What We Learned Building RSI Into a Trading Agent

Our BTC perpetual trading agent runs RSI cycles against live market data. The self-improver evaluates strategy parameters, proposes mutations, and tests them against historical performance before applying them to live trading.

Three lessons from doing this in production:

1. Cold-start time dominates cycle latency. Each RSI cycle spawns a fresh agent instance to test mutations in isolation. If cold-start takes 10 seconds, and you want 100 test cycles per evaluation window, that's 16 minutes just on startup. We cut cold-start to under 2 seconds by pre-loading only the modules each test needs.

2. Memory leaks are RSI killers. A small leak that doesn't matter in a 30-second one-shot task becomes critical when the agent runs for days. Our early versions leaked 2MB per RSI cycle. After 500 cycles, the agent was consuming 1GB of leaked memory on top of its working set. We added memory snapshots between cycles and hard-kill any instance that exceeds its baseline by more than 10%.

3. The test harness needs to be lighter than the agent. If your test framework consumes more resources than the thing being tested, your measurements are contaminated. We stripped our RSI test runner down to pure metric collection - no logging, no tracing, no debugging output during measurement windows.

The Architecture Tradeoff

There's a real tension between "lightweight for RSI" and "feature-rich for productivity." Claude Code's 1GB footprint buys you a rich development environment with deep context windows, sophisticated tool use, and extensive runtime capabilities. That's genuinely valuable for the work the agent does.

The question is whether you can separate the execution layer (which should be light and deterministic) from the development layer (which can be as heavy as it needs to be).

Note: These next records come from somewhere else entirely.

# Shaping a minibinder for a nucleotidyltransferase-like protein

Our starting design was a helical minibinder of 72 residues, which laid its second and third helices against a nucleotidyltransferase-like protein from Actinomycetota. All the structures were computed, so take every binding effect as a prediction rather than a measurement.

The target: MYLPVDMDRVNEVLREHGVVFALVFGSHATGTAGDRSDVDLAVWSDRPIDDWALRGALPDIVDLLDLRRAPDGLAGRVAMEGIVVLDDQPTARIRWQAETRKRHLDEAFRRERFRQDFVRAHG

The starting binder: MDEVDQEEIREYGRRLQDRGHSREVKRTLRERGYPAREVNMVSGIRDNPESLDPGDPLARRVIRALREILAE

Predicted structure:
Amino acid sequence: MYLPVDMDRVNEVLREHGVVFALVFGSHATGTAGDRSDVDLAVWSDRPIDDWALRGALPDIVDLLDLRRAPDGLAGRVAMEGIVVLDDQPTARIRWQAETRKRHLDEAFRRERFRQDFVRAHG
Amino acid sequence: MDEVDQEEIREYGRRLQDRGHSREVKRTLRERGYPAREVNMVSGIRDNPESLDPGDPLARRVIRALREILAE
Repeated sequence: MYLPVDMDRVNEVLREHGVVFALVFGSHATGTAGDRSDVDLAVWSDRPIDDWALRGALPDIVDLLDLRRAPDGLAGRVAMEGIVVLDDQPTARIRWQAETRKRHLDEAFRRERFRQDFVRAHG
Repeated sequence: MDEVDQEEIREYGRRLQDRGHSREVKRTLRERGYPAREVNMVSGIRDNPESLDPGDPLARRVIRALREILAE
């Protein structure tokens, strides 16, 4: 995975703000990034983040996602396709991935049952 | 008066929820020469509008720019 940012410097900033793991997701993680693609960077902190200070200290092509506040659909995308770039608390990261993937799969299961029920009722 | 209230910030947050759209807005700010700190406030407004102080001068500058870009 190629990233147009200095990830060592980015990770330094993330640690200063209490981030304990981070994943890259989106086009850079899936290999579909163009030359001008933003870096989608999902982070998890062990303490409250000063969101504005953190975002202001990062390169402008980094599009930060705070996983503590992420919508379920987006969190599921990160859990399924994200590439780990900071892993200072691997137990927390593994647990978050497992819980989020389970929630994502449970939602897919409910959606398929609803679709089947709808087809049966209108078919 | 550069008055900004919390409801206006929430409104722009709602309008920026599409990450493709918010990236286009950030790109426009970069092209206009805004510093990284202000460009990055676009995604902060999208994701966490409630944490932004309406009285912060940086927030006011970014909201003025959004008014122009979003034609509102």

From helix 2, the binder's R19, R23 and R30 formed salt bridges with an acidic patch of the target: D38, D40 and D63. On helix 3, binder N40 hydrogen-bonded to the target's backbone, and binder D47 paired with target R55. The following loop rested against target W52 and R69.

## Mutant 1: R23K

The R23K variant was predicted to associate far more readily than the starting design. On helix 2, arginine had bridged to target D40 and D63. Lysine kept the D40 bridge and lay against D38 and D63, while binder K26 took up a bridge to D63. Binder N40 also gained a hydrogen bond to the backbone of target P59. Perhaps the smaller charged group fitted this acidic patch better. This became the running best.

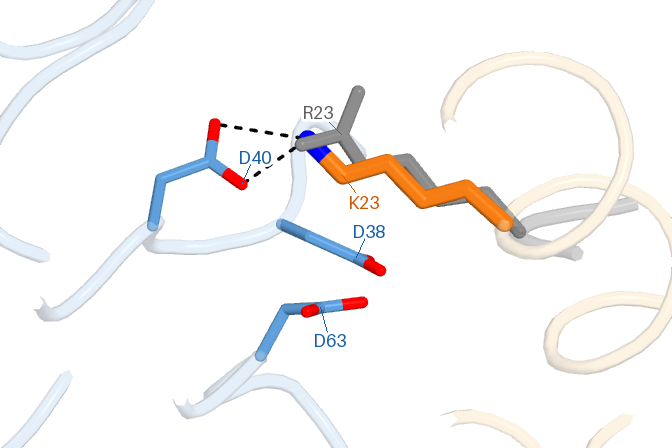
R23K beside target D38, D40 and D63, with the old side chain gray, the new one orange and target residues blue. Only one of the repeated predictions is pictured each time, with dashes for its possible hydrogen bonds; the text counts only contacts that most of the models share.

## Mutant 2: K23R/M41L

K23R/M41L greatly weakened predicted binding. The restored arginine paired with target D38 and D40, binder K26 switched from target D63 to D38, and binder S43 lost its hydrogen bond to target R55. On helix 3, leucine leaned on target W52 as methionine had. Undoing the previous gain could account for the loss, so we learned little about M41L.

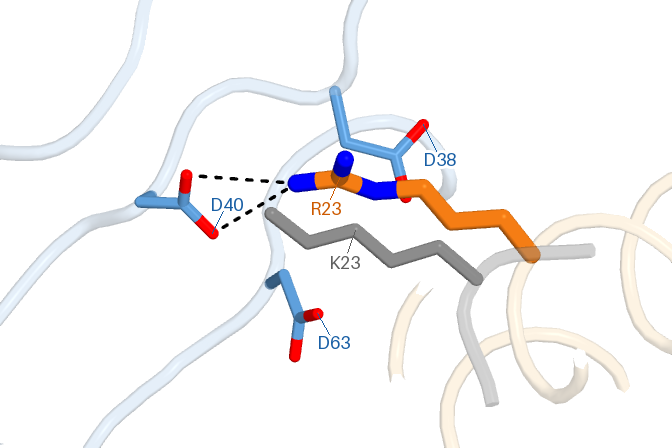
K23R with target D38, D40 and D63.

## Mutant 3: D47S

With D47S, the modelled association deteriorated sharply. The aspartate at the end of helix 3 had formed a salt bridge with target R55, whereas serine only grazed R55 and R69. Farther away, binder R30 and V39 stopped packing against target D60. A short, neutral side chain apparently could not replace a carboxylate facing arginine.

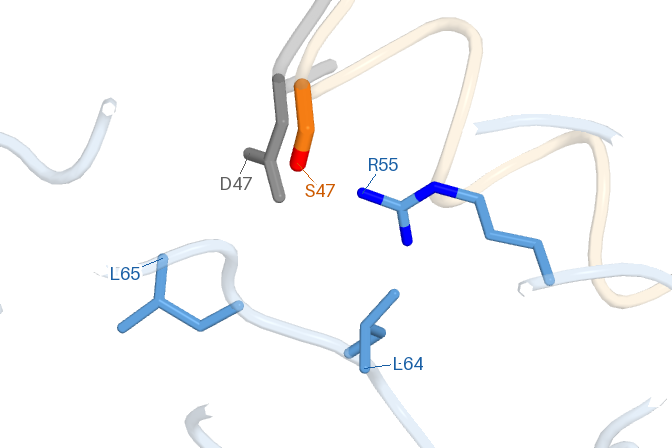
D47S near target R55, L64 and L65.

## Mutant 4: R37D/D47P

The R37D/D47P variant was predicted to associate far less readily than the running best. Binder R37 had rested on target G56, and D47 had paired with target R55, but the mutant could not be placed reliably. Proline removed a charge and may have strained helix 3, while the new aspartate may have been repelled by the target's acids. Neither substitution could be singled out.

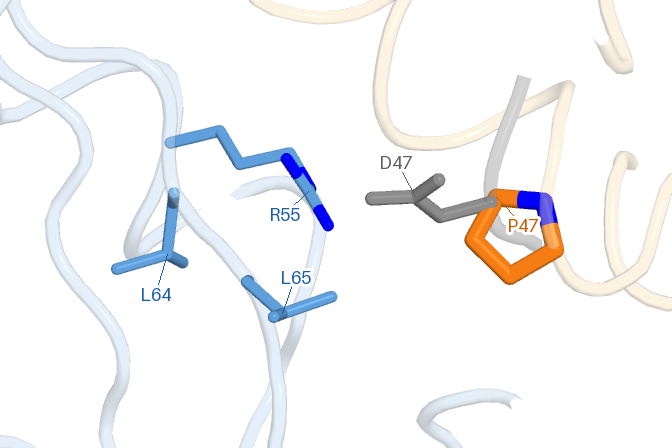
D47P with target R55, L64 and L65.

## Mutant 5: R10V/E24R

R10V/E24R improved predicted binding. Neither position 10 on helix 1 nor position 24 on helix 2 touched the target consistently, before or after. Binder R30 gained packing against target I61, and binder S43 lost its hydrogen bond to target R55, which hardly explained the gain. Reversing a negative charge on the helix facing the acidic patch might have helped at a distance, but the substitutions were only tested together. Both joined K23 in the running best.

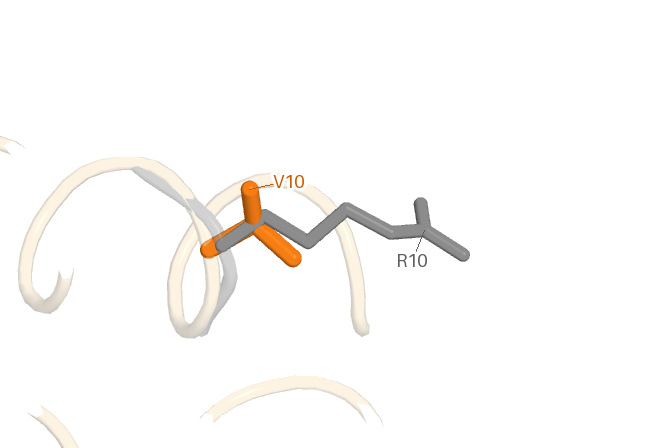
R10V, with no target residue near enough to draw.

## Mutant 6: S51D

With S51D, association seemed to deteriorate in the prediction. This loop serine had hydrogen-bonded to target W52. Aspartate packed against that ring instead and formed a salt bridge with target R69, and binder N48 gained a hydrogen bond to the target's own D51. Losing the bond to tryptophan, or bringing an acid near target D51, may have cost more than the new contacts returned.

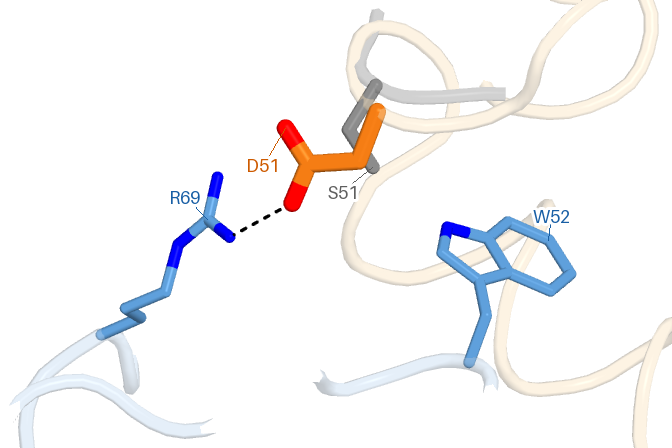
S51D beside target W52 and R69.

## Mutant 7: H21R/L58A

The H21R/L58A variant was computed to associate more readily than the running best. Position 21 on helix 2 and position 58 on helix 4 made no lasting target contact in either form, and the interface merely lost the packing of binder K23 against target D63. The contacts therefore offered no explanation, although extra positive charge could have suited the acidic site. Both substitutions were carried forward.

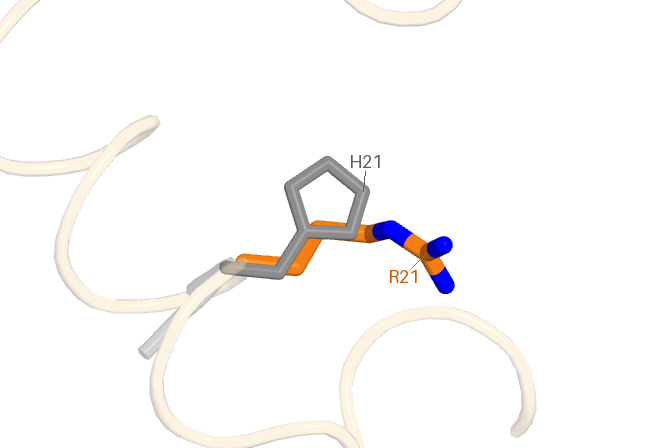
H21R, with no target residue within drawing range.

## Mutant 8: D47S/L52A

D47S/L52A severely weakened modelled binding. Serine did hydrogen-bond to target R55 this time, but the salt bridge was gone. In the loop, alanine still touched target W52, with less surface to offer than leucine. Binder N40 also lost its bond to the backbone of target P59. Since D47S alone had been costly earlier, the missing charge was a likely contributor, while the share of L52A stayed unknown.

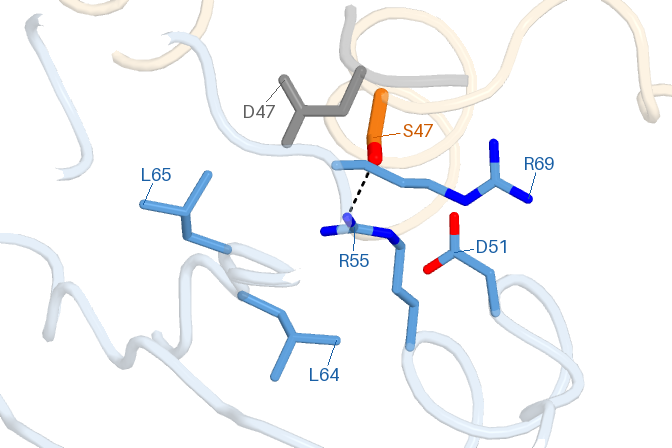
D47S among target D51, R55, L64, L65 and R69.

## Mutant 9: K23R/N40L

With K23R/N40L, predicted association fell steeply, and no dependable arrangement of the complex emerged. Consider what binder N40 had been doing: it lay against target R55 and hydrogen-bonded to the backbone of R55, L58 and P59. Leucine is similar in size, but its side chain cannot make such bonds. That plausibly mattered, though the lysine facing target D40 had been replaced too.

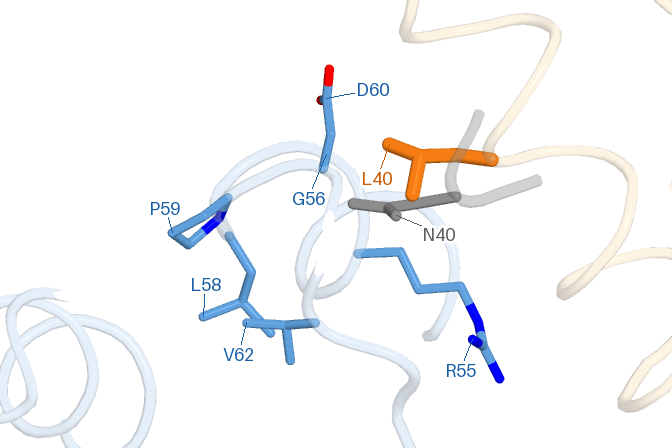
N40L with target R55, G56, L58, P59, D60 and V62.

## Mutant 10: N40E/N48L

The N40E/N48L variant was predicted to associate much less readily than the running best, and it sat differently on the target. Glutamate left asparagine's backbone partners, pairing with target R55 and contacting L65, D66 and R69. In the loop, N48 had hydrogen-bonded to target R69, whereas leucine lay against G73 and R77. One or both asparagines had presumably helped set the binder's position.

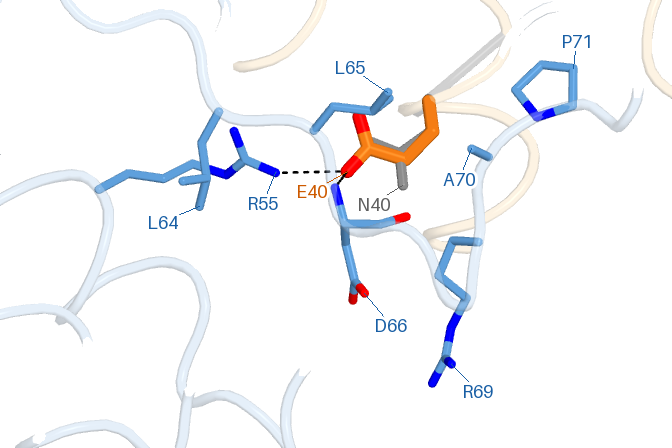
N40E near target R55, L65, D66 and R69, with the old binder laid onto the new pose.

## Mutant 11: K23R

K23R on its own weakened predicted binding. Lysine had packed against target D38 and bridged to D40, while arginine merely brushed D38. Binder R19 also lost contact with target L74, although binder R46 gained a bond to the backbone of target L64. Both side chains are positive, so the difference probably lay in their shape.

Our approach: the RSI engine is a separate module that drops into any agent. The agent itself can be as heavy as it wants. When an RSI cycle triggers, the engine extracts the relevant code, runs mutations in a minimal sandbox, and reports results back. The heavy agent never runs during measurement.

This separation means you don't have to choose between a powerful agent and efficient self-improvement. You can have the 1GB development environment AND the 80MB test runner. The RSI engine only cares about the test runner's footprint.

What the HN Thread Got Right

The performance debate isn't wrong - it's incomplete. Memory footprint, startup time, and language choice all matter. They just matter differently depending on what the agent is doing.

For one-shot coding: optimize for capability. Use the heaviest, most feature-rich agent you can. The resource cost is amortized over a single task.

For continuous operation: optimize for reliability. The agent needs to run for days without degradation. Memory management and process isolation matter more than raw speed.

For RSI: optimize for determinism and test throughput. The agent needs to evaluate hundreds of mutations efficiently, with clean signals. Lightweight, predictable execution of test cycles is the bottleneck.

The teams building coding agents aren't wrong to use different languages and architectures. They're optimizing for different points on this spectrum. The mistake is assuming one point is correct for all use cases.

This article was written with AI assistance. All technical claims, code, and architectural decisions were validated by the author.